A) increase; appreciate
B) decrease; appreciate
C) increase; depreciate
D) decrease; depreciate
Prices of money market instruments undergo the least price fluctuations because of
A) the short terms to maturity for the securities.
B) the heavy regulations in the industry.
C) the price ceiling imposed by government regulators.
D) the lack of competition in the market.
Direct finance involves the sale to ________ of marketable securities such as stocks and
bonds.
A) households
B) insurance companies
C) pension funds
D) financial intermediaries
An option allowing the owner to sell an asset at a future date is a
A) put option.
B) call option.
C) futures contract.
D) forward contract.
Prior to the 1980s, S&Ls and mutual savings banks were restricted almost entirely to
A) commercial real estate loans.
B) home mortgages.
C) education loans.
D) vacation loans.
Which of the following are NOT traded in a capital market?
A) U.S. government agency securities
B) state and local government bonds
C) repurchase agreements
D) corporate bonds
Everything else held constant, when prices in the art market become more uncertain
A) the demand curve for bonds shifts to the left and the interest rate rises.
B) the demand curve for bonds shifts to the left and the interest rate falls.
C) the demand curve for bonds shifts to the right and the interest rate falls.
D) the supply curve for bonds shifts to the right and the interest rate falls.
When financial institutions are able to reduce the costs of information for each service
they offer by applying the same information source to each service, we say that the
financial institution is realizing
A) economies of scope.
B) economies of scale.
C) increasing returns.
D) diminishing marginal returns.
With regard to external sources of financing for nonfinancial businesses in the United
States, which of the following are accurate statements?
A) Marketable securities account for a larger share of external business financing in the
United States than in Germany and Japan.
B) Since 1970, most of the newly issued corporate bonds and commercial paper have
been sold directly to American households.
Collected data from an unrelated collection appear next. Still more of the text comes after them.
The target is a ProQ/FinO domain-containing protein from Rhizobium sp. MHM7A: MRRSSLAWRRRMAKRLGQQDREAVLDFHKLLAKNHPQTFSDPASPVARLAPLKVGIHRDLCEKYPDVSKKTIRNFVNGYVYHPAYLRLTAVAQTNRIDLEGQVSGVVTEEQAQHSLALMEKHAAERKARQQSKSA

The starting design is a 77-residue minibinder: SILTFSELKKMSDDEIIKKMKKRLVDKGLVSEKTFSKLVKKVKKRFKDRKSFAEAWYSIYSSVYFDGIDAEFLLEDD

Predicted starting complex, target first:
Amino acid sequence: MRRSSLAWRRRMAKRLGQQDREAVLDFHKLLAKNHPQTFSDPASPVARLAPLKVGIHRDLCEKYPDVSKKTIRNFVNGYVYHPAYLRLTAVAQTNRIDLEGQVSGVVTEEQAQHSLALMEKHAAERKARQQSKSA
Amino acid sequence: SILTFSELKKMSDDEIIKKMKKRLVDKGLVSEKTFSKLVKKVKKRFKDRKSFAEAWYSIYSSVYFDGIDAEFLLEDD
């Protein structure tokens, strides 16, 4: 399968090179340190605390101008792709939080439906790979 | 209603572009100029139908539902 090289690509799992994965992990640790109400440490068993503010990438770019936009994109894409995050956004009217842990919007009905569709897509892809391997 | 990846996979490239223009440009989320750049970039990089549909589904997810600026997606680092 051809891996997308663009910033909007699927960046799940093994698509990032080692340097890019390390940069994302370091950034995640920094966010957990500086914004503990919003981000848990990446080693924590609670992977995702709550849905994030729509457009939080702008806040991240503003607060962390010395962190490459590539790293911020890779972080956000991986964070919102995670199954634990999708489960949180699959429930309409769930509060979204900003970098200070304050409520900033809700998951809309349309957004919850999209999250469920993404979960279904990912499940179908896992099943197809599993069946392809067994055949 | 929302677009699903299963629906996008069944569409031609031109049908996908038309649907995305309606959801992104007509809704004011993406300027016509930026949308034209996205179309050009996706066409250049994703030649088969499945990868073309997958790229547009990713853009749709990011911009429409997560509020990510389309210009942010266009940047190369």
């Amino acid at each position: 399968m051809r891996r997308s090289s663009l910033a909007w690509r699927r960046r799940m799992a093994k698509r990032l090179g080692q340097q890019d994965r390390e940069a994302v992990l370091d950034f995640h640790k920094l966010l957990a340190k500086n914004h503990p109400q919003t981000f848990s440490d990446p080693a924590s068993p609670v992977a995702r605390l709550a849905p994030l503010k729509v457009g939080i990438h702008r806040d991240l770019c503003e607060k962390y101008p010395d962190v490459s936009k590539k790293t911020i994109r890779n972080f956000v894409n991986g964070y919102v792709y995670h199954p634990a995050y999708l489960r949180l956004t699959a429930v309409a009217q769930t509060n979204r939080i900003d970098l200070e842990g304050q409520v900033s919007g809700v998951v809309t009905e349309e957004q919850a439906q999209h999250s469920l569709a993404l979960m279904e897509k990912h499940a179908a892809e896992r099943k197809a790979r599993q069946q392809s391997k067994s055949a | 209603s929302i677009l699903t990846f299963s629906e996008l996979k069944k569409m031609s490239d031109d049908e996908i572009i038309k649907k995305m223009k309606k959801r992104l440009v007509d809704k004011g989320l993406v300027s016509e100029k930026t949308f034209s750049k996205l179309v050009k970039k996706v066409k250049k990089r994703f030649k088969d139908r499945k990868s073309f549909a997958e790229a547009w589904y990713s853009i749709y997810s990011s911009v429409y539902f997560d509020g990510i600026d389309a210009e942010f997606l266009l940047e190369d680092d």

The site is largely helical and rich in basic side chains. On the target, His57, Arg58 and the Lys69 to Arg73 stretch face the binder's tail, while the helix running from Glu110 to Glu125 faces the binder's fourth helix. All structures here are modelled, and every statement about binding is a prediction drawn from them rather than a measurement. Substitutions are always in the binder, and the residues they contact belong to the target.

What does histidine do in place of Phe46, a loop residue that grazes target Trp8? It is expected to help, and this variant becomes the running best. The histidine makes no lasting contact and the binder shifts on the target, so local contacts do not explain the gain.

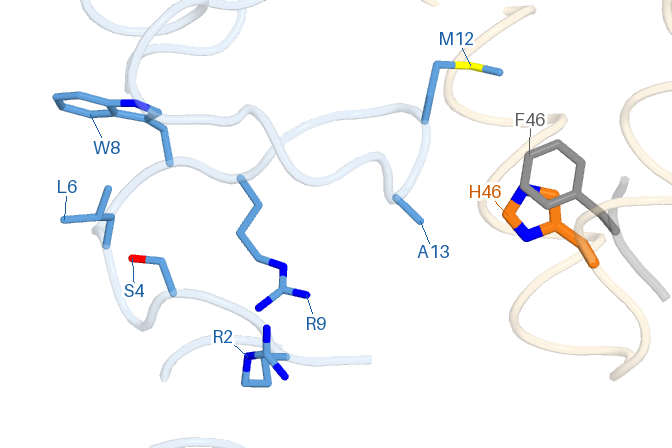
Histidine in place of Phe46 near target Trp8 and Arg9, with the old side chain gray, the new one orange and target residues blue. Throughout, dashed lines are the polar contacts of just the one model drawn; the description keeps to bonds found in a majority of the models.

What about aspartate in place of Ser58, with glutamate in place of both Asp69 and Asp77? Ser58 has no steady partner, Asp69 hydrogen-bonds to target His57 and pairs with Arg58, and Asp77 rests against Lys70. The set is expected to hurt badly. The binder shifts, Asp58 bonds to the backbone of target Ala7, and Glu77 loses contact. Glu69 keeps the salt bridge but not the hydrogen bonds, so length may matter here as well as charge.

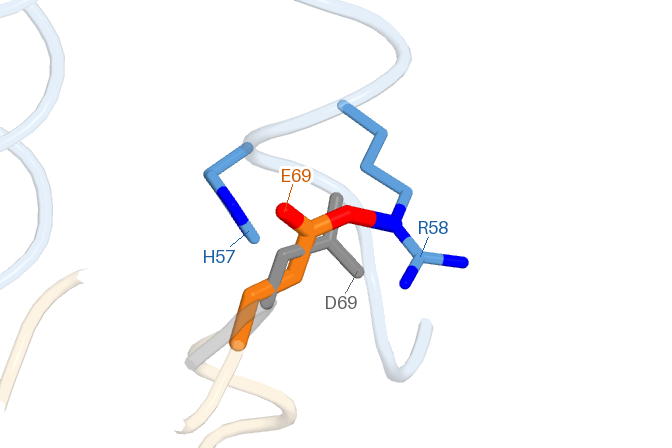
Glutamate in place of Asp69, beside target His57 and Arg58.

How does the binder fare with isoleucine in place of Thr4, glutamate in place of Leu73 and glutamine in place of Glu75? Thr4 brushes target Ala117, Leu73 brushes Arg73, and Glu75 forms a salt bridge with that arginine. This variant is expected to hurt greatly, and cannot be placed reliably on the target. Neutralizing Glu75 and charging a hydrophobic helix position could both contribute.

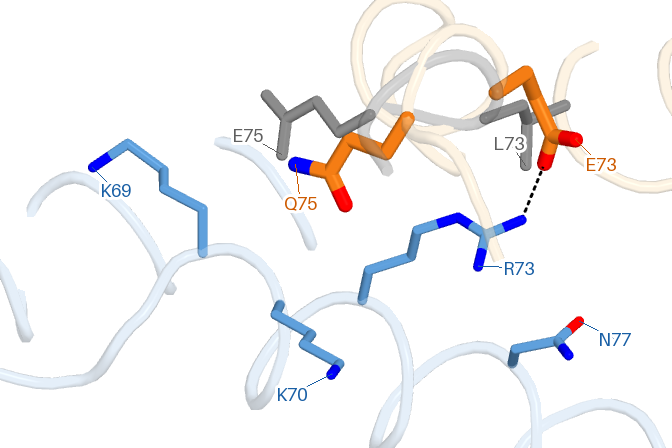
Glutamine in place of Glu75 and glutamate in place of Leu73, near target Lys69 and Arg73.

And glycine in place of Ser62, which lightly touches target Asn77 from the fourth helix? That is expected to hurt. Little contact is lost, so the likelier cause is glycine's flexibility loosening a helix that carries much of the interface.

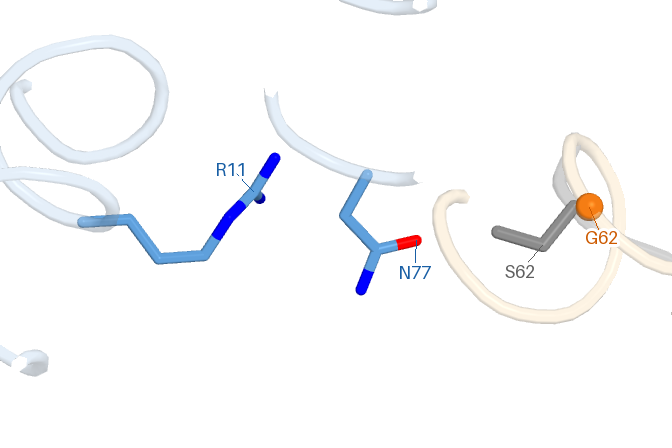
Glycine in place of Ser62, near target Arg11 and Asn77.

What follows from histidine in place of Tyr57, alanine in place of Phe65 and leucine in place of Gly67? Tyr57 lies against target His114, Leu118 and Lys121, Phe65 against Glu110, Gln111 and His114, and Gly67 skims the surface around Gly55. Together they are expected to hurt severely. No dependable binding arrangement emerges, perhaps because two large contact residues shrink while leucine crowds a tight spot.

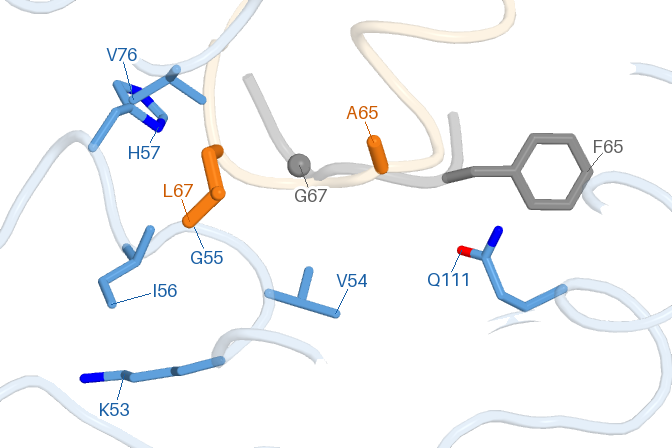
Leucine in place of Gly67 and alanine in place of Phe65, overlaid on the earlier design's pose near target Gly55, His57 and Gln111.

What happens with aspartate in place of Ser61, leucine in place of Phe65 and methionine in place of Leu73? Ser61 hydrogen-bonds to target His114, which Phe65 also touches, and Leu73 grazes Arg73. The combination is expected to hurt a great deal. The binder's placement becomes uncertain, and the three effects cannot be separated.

C) Direct finance accounts for more than 50 percent of the external financing of
American businesses.
D) Smaller businesses almost always raise funds by issuing marketable securities.
Both ________ and ________ are Federal Reserve assets.
A) currency in circulation; reserves
B) currency in circulation; securities
C) securities; loans to financial institutions
D) securities; reserves
If a borrower takes out a $200 million loan in a repo agreement and is asked to post
$220 million of mortgage-backed securities as collateral, the “haircut” is
A) 5%.
B) 10%.
C) 20%.
D) 50%.
Which of the following is included in both M1 and M2?
A) currency
B) savings deposits
C) small-denomination time deposits
D) money market deposit accounts
A lower level of income causes the demand for money to ________ and the interest rate
to ________, everything else held constant.
A) decrease; decrease
B) decrease; increase
C) increase; decrease
D) increase; increase
The aggregate demand curve is the total quantity of an economy’s
A) intermediate goods demanded at different inflation rates.
B) intermediate goods demanded at a particular inflation rate.
C) final goods and services demanded at a particular inflation rate.
D) final goods and services demanded at different inflation rates.